The shareholders’ equity section of the balance sheet is one of the most informative yet least understood portions of the balance sheet. Many investors don’t realize that shareholders’ equity is also referred to as book value. When reviewing a balance sheet, start by understanding the book value, both per share, as well as absolute. Always compare book value per share with the current share price, to get a quick appreciation of the premium or discount from the accounting value one is paying or receiving for the stock. This is a good initial way to start focusing on what is a reasonable entry price for a stock.  Currently (March 2007), the S&P 500 companies sell for approximately 3.1 times book value. The author, however, looks for companies selling at or below book value.

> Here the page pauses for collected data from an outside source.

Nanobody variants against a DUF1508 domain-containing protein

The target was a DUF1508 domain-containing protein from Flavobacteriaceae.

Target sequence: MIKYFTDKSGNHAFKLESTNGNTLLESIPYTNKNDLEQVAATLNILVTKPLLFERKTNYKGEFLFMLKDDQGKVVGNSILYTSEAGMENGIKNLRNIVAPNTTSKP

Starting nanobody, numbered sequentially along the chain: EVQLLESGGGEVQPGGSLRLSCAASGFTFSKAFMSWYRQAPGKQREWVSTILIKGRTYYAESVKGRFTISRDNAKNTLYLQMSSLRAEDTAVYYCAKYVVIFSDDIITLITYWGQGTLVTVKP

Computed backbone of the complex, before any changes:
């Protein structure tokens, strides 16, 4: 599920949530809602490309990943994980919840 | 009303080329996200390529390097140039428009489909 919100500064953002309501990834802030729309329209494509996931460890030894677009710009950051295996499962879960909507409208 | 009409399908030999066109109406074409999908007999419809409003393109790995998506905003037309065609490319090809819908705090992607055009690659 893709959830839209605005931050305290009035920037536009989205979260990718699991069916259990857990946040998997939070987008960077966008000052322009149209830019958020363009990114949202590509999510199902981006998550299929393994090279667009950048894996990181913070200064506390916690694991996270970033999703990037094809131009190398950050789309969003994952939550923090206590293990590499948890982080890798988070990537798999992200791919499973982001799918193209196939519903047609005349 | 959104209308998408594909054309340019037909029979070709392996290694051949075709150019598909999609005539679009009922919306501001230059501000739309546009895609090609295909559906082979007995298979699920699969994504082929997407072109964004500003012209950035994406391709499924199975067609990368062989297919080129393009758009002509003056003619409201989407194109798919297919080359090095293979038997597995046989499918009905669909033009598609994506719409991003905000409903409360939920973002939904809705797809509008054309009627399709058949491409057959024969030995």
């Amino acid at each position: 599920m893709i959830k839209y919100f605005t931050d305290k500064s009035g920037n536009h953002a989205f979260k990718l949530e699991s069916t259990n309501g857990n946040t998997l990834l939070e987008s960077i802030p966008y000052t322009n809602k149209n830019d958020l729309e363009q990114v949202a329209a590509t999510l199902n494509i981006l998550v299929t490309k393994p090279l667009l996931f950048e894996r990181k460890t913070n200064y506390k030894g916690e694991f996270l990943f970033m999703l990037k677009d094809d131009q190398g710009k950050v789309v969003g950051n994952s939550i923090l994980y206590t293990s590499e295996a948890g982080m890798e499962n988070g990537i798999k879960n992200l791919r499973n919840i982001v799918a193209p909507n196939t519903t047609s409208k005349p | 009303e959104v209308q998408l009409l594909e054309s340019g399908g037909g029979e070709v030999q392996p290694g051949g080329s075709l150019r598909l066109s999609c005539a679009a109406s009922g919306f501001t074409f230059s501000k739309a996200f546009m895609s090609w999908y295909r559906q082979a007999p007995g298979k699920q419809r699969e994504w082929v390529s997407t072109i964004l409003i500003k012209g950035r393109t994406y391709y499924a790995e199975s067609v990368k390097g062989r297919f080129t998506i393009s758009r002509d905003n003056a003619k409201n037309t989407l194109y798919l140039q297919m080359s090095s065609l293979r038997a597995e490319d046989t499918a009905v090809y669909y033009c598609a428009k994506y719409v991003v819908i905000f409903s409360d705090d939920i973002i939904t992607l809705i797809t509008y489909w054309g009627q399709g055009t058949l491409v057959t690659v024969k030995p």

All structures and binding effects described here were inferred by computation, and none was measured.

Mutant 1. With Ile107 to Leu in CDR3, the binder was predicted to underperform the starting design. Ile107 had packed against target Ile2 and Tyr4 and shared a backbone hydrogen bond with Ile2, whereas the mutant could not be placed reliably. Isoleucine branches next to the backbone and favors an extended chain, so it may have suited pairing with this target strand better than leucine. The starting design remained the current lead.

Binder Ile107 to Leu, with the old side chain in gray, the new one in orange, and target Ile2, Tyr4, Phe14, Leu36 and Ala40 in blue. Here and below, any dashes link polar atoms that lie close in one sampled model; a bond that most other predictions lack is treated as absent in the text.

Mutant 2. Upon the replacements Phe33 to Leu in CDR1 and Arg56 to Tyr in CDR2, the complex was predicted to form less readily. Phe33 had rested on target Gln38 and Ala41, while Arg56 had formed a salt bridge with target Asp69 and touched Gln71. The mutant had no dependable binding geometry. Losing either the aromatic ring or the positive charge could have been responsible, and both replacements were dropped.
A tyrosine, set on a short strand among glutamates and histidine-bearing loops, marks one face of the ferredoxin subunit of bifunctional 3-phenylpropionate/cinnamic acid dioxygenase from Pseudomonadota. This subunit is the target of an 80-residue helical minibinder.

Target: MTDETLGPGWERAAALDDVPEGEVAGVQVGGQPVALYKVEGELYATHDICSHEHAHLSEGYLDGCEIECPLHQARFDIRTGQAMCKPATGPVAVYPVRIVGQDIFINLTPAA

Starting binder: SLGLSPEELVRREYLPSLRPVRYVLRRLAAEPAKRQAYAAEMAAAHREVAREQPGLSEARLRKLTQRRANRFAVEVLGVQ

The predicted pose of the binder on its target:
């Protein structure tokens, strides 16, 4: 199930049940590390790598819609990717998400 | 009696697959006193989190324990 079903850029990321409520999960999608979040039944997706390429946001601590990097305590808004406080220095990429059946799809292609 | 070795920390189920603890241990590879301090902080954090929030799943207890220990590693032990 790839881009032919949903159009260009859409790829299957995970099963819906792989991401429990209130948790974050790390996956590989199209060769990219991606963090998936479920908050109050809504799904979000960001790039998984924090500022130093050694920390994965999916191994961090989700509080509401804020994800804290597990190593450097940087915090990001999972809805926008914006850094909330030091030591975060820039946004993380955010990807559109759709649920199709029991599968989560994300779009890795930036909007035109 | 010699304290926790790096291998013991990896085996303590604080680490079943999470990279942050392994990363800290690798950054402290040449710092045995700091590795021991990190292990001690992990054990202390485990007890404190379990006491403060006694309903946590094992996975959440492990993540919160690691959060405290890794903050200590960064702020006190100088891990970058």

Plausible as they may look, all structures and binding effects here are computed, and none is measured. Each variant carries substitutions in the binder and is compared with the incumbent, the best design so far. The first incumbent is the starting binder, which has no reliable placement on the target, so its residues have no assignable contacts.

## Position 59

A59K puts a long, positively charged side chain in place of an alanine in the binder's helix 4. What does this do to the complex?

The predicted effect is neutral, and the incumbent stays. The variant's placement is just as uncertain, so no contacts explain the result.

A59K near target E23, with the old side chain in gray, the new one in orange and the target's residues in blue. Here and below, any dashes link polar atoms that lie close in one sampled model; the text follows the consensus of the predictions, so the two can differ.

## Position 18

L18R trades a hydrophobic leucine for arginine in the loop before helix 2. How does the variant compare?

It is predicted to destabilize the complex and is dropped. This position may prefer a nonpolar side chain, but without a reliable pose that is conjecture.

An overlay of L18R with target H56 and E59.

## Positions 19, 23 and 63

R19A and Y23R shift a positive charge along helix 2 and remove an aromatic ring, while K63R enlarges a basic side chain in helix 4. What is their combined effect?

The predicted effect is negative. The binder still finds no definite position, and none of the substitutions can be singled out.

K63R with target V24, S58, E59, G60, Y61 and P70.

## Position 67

Dissecting book value is important. By subtracting, from total book value, intangible assets like goodwill and prepaid expenses, investors can gain an understanding of the accounting value of the hard assets that support book value. This is called “tangible net worth;” while it’s not market value, it is a good benchmark figure.

Start thinking in terms of what is the amount of “air” that you as an investor are willing to pay for. The difference between the market capitalization of a company and its tangible net worth is the amount of “air” in a stock. One can easily convert it to a per share figure. Market capitalization represents the amount of shares a company has outstanding, times its share price.  Investors need to decide if the company’s cash flow or potential cash flow is sufficient to both cover the equity and “air” in the stock, and to make an adequate return for themselves. 

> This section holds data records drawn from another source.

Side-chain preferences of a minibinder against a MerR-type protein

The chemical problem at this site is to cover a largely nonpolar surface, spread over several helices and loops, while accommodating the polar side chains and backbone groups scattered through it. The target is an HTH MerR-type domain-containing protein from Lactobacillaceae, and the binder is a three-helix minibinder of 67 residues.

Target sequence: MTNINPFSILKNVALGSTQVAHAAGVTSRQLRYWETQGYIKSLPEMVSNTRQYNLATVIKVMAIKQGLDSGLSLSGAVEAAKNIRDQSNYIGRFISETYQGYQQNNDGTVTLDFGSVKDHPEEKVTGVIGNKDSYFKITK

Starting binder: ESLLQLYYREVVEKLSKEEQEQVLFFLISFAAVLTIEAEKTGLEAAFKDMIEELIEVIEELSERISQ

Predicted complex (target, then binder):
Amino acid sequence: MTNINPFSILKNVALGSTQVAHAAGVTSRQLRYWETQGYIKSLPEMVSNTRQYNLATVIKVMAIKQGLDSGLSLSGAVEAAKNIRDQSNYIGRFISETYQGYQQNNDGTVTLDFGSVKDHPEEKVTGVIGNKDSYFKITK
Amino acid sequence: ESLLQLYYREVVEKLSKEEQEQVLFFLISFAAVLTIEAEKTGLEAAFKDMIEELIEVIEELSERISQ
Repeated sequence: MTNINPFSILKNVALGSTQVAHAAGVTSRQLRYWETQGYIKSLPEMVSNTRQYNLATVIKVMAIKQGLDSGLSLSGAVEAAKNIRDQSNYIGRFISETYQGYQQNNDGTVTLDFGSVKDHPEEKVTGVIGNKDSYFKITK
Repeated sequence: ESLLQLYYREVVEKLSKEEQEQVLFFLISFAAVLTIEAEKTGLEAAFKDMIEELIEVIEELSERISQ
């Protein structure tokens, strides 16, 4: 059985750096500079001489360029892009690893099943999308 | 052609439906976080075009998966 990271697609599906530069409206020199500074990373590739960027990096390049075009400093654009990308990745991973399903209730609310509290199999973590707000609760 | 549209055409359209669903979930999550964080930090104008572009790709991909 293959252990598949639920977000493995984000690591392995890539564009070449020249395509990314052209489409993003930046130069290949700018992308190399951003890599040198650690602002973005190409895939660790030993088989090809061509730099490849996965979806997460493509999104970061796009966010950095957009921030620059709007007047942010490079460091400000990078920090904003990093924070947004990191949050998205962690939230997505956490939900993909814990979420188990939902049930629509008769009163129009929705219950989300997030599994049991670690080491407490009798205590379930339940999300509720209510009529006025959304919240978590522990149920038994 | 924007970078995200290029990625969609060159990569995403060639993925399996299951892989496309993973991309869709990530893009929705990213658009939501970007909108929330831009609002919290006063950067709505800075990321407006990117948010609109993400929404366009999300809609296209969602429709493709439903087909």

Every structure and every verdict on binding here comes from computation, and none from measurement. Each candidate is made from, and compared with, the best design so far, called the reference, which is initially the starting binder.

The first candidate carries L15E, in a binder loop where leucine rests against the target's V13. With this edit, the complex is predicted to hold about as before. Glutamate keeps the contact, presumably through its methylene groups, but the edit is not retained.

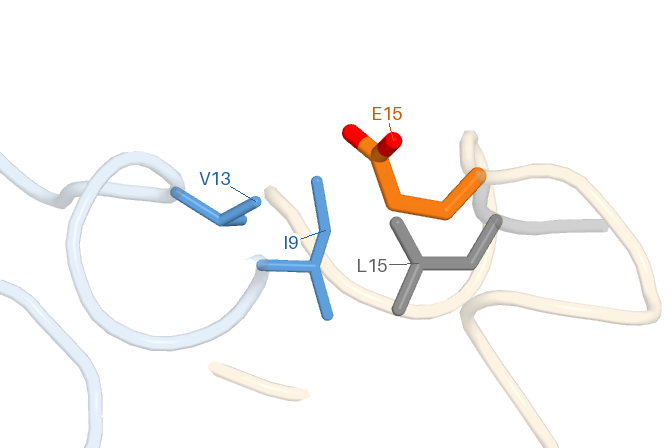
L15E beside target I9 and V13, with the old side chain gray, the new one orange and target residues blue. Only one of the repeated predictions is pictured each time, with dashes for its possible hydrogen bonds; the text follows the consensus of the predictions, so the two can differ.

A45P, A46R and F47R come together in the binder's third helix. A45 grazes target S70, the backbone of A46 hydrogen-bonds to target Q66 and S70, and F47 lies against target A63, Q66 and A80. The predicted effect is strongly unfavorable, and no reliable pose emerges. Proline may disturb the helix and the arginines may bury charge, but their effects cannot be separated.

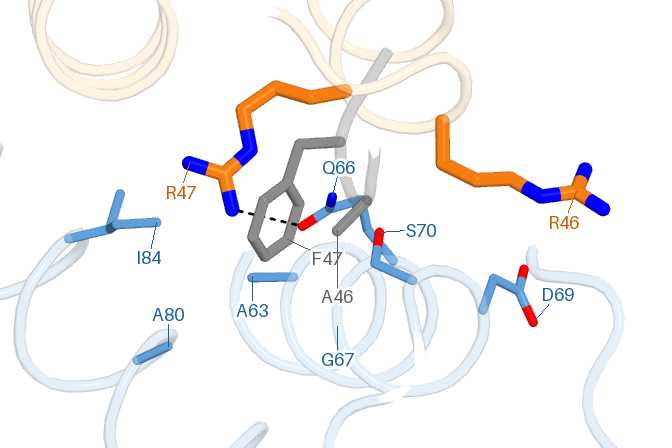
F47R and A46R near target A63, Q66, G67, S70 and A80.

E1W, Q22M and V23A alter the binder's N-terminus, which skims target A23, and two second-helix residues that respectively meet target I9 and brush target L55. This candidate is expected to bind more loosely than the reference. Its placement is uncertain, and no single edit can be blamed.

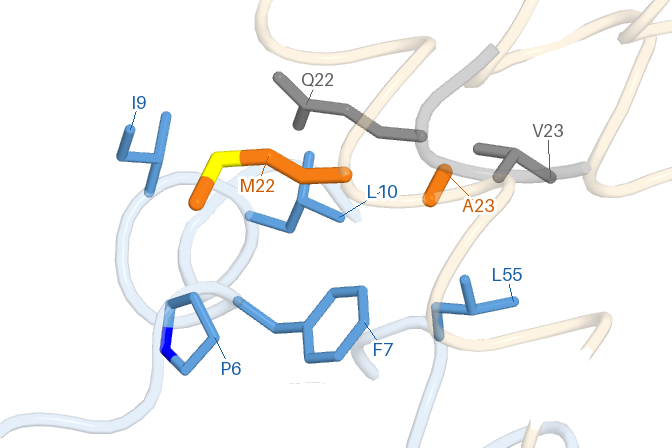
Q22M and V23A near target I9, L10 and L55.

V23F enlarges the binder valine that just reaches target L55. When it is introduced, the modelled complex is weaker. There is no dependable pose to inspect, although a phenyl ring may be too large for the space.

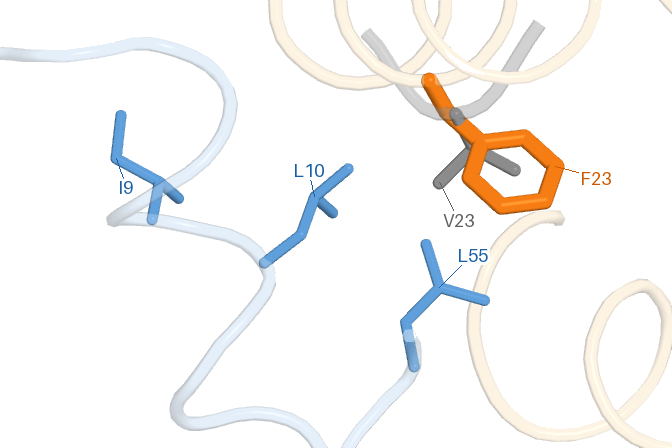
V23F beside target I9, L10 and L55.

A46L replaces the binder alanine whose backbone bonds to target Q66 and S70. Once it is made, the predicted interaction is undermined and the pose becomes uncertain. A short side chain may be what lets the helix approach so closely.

Investors can also determine, by reviewing book value, the origins of the company’s equity. Did the company grow its book value through earnings or did it just raise capital. The category retained earnings is there for that reason, and represents the historical earnings of a company that management did not give back to its shareholders as dividends. It is a positive indication if book value was obtained through earnings, rather than just through stock sales. While historical earnings cannot predict future earnings, they are reflective of the pedigree of a company.

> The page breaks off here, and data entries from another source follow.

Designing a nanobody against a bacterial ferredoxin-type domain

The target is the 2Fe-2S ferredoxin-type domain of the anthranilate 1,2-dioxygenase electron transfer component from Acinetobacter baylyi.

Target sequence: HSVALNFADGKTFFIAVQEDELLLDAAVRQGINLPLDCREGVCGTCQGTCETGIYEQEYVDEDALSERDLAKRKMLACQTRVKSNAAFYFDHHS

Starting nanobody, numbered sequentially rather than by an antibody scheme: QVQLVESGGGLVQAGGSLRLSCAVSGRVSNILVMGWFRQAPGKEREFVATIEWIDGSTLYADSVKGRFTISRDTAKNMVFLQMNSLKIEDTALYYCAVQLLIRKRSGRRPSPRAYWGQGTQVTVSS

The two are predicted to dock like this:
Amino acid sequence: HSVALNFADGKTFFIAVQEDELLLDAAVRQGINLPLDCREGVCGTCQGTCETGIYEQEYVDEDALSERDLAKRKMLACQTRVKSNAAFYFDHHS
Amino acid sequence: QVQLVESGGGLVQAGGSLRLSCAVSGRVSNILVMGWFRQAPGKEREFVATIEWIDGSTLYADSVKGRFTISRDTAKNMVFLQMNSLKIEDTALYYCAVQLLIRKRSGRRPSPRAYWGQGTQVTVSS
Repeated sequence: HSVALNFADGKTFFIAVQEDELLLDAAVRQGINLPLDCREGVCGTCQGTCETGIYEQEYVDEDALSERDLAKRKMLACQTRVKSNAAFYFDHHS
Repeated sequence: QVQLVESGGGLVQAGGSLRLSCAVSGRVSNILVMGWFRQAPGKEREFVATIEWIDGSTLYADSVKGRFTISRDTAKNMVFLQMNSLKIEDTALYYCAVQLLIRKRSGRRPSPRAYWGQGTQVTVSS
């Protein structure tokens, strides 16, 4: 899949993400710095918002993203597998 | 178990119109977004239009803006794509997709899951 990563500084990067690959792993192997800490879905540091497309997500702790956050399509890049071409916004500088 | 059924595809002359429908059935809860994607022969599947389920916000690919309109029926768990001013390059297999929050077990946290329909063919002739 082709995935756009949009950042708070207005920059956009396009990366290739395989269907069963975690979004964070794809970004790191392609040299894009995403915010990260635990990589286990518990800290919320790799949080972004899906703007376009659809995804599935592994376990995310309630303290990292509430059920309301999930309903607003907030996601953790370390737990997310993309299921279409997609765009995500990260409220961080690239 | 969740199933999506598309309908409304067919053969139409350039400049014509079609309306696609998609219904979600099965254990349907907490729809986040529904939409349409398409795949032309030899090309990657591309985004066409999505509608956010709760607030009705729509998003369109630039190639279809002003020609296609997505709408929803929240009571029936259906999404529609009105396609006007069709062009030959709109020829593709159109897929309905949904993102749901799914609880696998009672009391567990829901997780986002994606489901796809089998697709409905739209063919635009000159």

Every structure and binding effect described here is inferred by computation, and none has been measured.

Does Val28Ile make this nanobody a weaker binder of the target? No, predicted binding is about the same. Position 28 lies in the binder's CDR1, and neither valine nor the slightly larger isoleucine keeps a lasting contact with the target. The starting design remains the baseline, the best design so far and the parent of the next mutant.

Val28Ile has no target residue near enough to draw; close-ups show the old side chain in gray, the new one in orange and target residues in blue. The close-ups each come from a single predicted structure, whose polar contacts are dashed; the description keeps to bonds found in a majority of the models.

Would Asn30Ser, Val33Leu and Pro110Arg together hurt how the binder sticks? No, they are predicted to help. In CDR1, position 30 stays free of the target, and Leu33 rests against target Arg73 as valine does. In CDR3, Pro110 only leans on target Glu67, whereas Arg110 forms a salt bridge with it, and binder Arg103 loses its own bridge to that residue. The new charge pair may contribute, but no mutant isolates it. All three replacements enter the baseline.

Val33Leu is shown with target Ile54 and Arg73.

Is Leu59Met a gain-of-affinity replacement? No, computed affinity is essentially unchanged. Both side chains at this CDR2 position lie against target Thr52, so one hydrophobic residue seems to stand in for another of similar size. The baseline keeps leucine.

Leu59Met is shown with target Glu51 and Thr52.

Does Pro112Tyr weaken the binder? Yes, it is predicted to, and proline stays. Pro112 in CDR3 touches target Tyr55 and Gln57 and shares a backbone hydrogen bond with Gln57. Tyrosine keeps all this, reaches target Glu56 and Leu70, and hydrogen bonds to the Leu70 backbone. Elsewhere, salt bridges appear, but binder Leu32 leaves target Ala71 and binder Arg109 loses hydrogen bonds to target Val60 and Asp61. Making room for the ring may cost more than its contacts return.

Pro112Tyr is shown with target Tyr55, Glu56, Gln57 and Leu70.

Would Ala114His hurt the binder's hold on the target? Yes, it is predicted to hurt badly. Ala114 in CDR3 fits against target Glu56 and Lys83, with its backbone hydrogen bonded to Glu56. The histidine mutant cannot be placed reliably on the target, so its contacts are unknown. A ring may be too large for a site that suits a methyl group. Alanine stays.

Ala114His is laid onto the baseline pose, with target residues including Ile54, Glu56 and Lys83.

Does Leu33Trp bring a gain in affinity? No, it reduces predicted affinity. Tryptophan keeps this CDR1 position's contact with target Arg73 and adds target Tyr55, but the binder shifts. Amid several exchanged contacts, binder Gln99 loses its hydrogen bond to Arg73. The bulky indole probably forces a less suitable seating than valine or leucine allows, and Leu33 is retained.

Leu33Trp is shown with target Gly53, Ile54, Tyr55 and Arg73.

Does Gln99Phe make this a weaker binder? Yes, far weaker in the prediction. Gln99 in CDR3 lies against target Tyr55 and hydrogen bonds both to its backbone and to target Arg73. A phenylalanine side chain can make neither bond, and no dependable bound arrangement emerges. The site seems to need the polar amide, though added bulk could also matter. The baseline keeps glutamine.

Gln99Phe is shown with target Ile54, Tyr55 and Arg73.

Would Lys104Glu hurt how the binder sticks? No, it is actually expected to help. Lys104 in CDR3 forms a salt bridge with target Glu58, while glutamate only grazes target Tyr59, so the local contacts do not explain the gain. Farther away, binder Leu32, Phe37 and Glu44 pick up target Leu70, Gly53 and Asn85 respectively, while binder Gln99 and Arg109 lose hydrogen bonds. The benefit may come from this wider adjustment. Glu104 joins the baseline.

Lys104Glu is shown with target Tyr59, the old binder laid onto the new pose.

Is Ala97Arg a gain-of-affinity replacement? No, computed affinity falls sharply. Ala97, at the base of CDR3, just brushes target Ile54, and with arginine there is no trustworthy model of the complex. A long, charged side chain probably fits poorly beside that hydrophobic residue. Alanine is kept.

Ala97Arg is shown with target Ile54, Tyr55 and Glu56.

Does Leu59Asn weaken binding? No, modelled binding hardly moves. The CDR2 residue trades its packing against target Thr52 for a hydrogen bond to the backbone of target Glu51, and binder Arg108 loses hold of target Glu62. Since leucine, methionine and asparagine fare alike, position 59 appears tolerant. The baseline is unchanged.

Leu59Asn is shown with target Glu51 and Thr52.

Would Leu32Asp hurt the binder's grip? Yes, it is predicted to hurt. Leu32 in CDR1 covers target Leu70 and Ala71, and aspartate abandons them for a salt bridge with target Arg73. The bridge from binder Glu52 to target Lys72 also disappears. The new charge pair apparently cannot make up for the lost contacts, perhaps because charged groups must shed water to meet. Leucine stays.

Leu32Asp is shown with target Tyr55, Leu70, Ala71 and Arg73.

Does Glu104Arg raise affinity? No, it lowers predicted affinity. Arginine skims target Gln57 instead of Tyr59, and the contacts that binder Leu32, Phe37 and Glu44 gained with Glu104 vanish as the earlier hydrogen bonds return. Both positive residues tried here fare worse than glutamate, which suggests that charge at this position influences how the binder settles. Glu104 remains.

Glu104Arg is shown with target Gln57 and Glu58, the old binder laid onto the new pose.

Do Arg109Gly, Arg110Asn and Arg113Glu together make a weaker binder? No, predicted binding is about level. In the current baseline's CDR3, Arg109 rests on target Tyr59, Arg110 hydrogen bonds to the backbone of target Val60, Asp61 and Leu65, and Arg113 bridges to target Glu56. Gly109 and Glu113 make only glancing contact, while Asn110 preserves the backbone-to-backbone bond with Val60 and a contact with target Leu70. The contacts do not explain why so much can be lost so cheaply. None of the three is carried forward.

Investors also need to understand the magnitude of (and decide if they can live with) what I call “hidden backdoor expenses.” The professionals call these comprehensive income items. In actuality, these are mainly expenses that bypass the P&L and are charged directly to owner’s equity, such as minimum pension liability adjustments, deferred stock compensation, foreign exchange translations, and unrealized gains or losses on marketable securities and derivative instruments.

There are many companies that report positive P&L returns, but are losing a great deal of money on these hidden recurring expenses that are charged directly to equity. These hidden expenses can be enormous, especially in some of the older and more established companies. Eventually, as book value erodes, the stock price will be negatively affected. I’m saddened by the fact that company pension plans across this country are short funded by over a hundred billion dollars. The magnitude of this shortfall, however, can eat away at companies’ profits forever. Understand, when investing in these types of companies, the net income of the company that normally belongs to the shareholders is now going to the employees or other non-owners. As an investor, where does that leave you, your family, and the stock price?